== Segment start ==

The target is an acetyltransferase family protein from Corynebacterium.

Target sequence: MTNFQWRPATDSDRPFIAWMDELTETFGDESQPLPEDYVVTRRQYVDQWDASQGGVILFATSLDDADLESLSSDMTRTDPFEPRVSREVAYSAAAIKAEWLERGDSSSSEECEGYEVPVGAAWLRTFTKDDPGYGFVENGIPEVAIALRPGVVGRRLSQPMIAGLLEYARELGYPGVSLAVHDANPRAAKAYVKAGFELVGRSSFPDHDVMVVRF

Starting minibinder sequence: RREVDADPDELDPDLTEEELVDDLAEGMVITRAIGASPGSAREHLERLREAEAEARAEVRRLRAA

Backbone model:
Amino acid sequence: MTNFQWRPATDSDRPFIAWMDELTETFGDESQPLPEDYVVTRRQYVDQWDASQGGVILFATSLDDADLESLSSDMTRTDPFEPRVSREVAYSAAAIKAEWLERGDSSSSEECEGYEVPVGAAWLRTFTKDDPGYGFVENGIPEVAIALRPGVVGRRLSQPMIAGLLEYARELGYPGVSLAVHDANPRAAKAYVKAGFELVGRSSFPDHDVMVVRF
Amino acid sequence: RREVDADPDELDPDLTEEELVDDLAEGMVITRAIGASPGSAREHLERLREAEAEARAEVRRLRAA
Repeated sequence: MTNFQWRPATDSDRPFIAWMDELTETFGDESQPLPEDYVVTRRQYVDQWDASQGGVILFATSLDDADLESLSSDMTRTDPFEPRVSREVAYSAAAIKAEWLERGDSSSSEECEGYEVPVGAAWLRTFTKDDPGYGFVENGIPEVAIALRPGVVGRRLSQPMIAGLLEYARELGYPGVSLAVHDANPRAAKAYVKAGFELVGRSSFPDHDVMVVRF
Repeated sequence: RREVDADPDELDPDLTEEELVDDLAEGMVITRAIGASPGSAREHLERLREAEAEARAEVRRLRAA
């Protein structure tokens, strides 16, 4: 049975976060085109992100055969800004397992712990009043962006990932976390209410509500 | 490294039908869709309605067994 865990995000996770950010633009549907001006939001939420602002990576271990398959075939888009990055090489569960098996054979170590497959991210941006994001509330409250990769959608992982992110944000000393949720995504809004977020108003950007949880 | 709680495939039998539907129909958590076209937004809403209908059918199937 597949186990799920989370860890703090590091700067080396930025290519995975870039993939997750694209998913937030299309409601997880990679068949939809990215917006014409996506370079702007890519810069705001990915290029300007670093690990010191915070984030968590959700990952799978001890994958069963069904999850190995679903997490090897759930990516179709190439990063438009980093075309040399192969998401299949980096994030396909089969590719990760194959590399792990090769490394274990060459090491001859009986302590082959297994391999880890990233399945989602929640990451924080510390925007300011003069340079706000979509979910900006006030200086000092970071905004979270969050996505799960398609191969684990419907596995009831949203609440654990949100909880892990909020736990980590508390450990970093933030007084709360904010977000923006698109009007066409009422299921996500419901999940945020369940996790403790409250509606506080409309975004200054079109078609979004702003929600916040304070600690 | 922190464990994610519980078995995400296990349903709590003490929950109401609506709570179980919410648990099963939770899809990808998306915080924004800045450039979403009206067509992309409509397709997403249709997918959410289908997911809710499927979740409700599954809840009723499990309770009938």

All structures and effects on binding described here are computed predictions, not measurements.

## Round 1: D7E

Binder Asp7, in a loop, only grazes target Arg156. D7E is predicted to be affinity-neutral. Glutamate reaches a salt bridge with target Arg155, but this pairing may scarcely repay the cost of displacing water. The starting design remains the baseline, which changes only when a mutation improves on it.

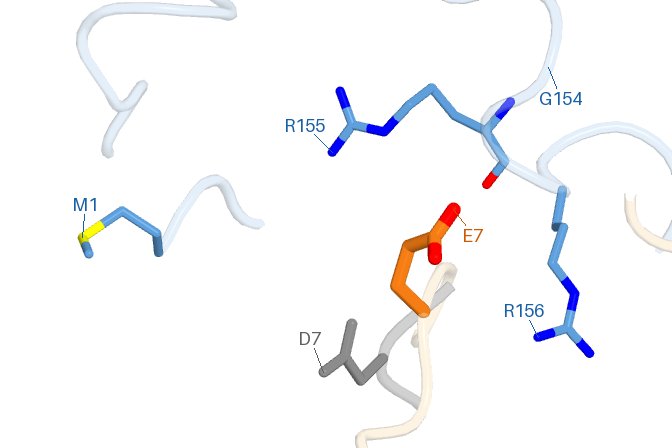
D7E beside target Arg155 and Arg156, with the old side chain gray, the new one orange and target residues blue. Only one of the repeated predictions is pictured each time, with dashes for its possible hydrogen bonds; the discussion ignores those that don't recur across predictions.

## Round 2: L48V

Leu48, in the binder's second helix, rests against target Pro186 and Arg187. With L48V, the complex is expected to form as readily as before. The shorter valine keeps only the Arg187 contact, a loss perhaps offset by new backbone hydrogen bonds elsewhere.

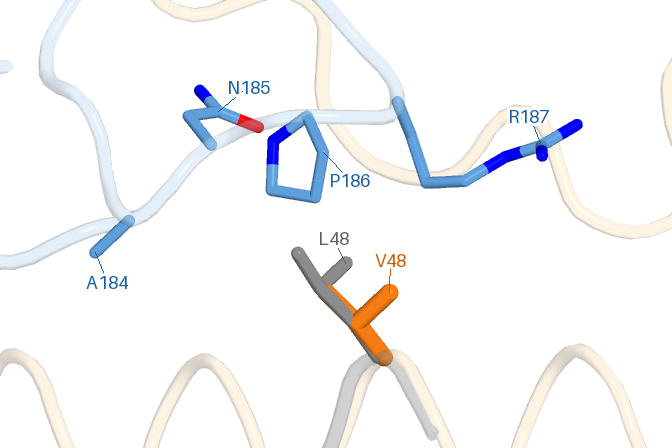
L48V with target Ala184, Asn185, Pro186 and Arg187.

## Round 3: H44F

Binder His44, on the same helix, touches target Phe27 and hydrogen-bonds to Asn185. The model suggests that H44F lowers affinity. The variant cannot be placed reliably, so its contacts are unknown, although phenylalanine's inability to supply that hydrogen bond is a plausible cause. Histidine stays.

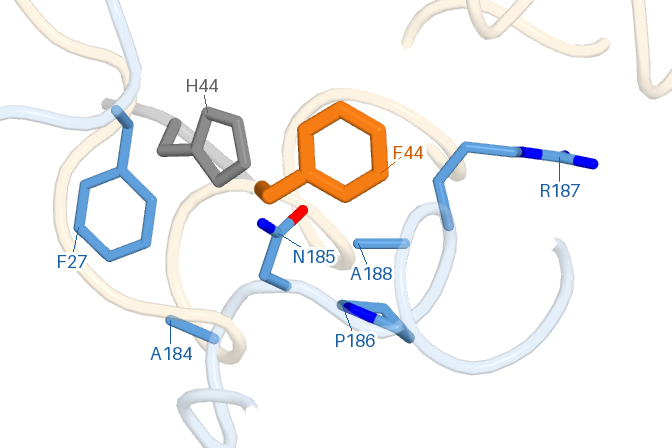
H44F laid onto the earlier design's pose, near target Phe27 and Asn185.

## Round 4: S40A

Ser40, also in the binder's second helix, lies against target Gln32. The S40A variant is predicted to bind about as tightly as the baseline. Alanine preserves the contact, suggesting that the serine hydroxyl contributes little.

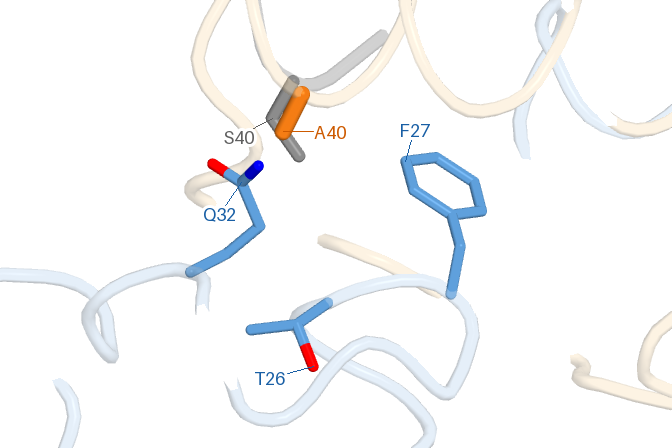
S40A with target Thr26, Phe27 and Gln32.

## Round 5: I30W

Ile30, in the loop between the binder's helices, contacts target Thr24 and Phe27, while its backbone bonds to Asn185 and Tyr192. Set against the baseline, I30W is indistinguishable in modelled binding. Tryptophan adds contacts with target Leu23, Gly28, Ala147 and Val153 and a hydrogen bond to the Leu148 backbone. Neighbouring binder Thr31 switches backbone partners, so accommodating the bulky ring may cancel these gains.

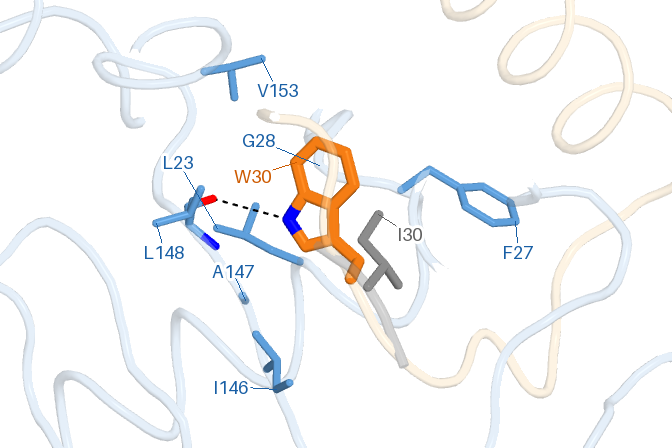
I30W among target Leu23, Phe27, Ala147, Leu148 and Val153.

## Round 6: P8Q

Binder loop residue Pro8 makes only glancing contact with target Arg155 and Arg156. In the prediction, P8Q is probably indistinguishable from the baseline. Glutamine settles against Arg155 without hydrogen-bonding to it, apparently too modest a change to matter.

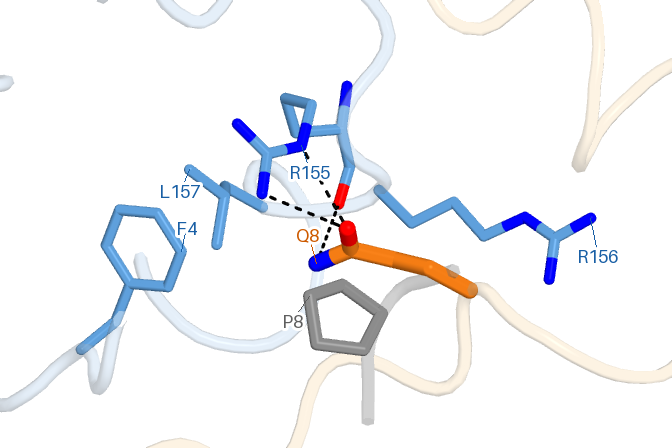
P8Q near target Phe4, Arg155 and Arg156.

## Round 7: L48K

== Segment end ==

Without the images, write out all of the records exactly.

The target is an acetyltransferase family protein from Corynebacterium.

Target sequence: MTNFQWRPATDSDRPFIAWMDELTETFGDESQPLPEDYVVTRRQYVDQWDASQGGVILFATSLDDADLESLSSDMTRTDPFEPRVSREVAYSAAAIKAEWLERGDSSSSEECEGYEVPVGAAWLRTFTKDDPGYGFVENGIPEVAIALRPGVVGRRLSQPMIAGLLEYARELGYPGVSLAVHDANPRAAKAYVKAGFELVGRSSFPDHDVMVVRF

Starting minibinder sequence: RREVDADPDELDPDLTEEELVDDLAEGMVITRAIGASPGSAREHLERLREAEAEARAEVRRLRAA

Backbone model:
Amino acid sequence: MTNFQWRPATDSDRPFIAWMDELTETFGDESQPLPEDYVVTRRQYVDQWDASQGGVILFATSLDDADLESLSSDMTRTDPFEPRVSREVAYSAAAIKAEWLERGDSSSSEECEGYEVPVGAAWLRTFTKDDPGYGFVENGIPEVAIALRPGVVGRRLSQPMIAGLLEYARELGYPGVSLAVHDANPRAAKAYVKAGFELVGRSSFPDHDVMVVRF
Amino acid sequence: RREVDADPDELDPDLTEEELVDDLAEGMVITRAIGASPGSAREHLERLREAEAEARAEVRRLRAA
Repeated sequence: MTNFQWRPATDSDRPFIAWMDELTETFGDESQPLPEDYVVTRRQYVDQWDASQGGVILFATSLDDADLESLSSDMTRTDPFEPRVSREVAYSAAAIKAEWLERGDSSSSEECEGYEVPVGAAWLRTFTKDDPGYGFVENGIPEVAIALRPGVVGRRLSQPMIAGLLEYARELGYPGVSLAVHDANPRAAKAYVKAGFELVGRSSFPDHDVMVVRF
Repeated sequence: RREVDADPDELDPDLTEEELVDDLAEGMVITRAIGASPGSAREHLERLREAEAEARAEVRRLRAA
């Protein structure tokens, strides 16, 4: 049975976060085109992100055969800004397992712990009043962006990932976390209410509500 | 490294039908869709309605067994 865990995000996770950010633009549907001006939001939420602002990576271990398959075939888009990055090489569960098996054979170590497959991210941006994001509330409250990769959608992982992110944000000393949720995504809004977020108003950007949880 | 709680495939039998539907129909958590076209937004809403209908059918199937 597949186990799920989370860890703090590091700067080396930025290519995975870039993939997750694209998913937030299309409601997880990679068949939809990215917006014409996506370079702007890519810069705001990915290029300007670093690990010191915070984030968590959700990952799978001890994958069963069904999850190995679903997490090897759930990516179709190439990063438009980093075309040399192969998401299949980096994030396909089969590719990760194959590399792990090769490394274990060459090491001859009986302590082959297994391999880890990233399945989602929640990451924080510390925007300011003069340079706000979509979910900006006030200086000092970071905004979270969050996505799960398609191969684990419907596995009831949203609440654990949100909880892990909020736990980590508390450990970093933030007084709360904010977000923006698109009007066409009422299921996500419901999940945020369940996790403790409250509606506080409309975004200054079109078609979004702003929600916040304070600690 | 922190464990994610519980078995995400296990349903709590003490929950109401609506709570179980919410648990099963939770899809990808998306915080924004800045450039979403009206067509992309409509397709997403249709997918959410289908997911809710499927979740409700599954809840009723499990309770009938």

All structures and effects on binding described here are computed predictions, not measurements.

## Round 1: D7E

Binder Asp7, in a loop, only grazes target Arg156. D7E is predicted to be affinity-neutral. Glutamate reaches a salt bridge with target Arg155, but this pairing may scarcely repay the cost of displacing water. The starting design remains the baseline, which changes only when a mutation improves on it.

D7E beside target Arg155 and Arg156, with the old side chain gray, the new one orange and target residues blue. Only one of the repeated predictions is pictured each time, with dashes for its possible hydrogen bonds; the discussion ignores those that don't recur across predictions.

## Round 2: L48V

Leu48, in the binder's second helix, rests against target Pro186 and Arg187. With L48V, the complex is expected to form as readily as before. The shorter valine keeps only the Arg187 contact, a loss perhaps offset by new backbone hydrogen bonds elsewhere.

L48V with target Ala184, Asn185, Pro186 and Arg187.

## Round 3: H44F

Binder His44, on the same helix, touches target Phe27 and hydrogen-bonds to Asn185. The model suggests that H44F lowers affinity. The variant cannot be placed reliably, so its contacts are unknown, although phenylalanine's inability to supply that hydrogen bond is a plausible cause. Histidine stays.

H44F laid onto the earlier design's pose, near target Phe27 and Asn185.

## Round 4: S40A

Ser40, also in the binder's second helix, lies against target Gln32. The S40A variant is predicted to bind about as tightly as the baseline. Alanine preserves the contact, suggesting that the serine hydroxyl contributes little.

S40A with target Thr26, Phe27 and Gln32.

## Round 5: I30W

Ile30, in the loop between the binder's helices, contacts target Thr24 and Phe27, while its backbone bonds to Asn185 and Tyr192. Set against the baseline, I30W is indistinguishable in modelled binding. Tryptophan adds contacts with target Leu23, Gly28, Ala147 and Val153 and a hydrogen bond to the Leu148 backbone. Neighbouring binder Thr31 switches backbone partners, so accommodating the bulky ring may cancel these gains.

I30W among target Leu23, Phe27, Ala147, Leu148 and Val153.

## Round 6: P8Q

Binder loop residue Pro8 makes only glancing contact with target Arg155 and Arg156. In the prediction, P8Q is probably indistinguishable from the baseline. Glutamine settles against Arg155 without hydrogen-bonding to it, apparently too modest a change to matter.

P8Q near target Phe4, Arg155 and Arg156.

## Round 7: L48K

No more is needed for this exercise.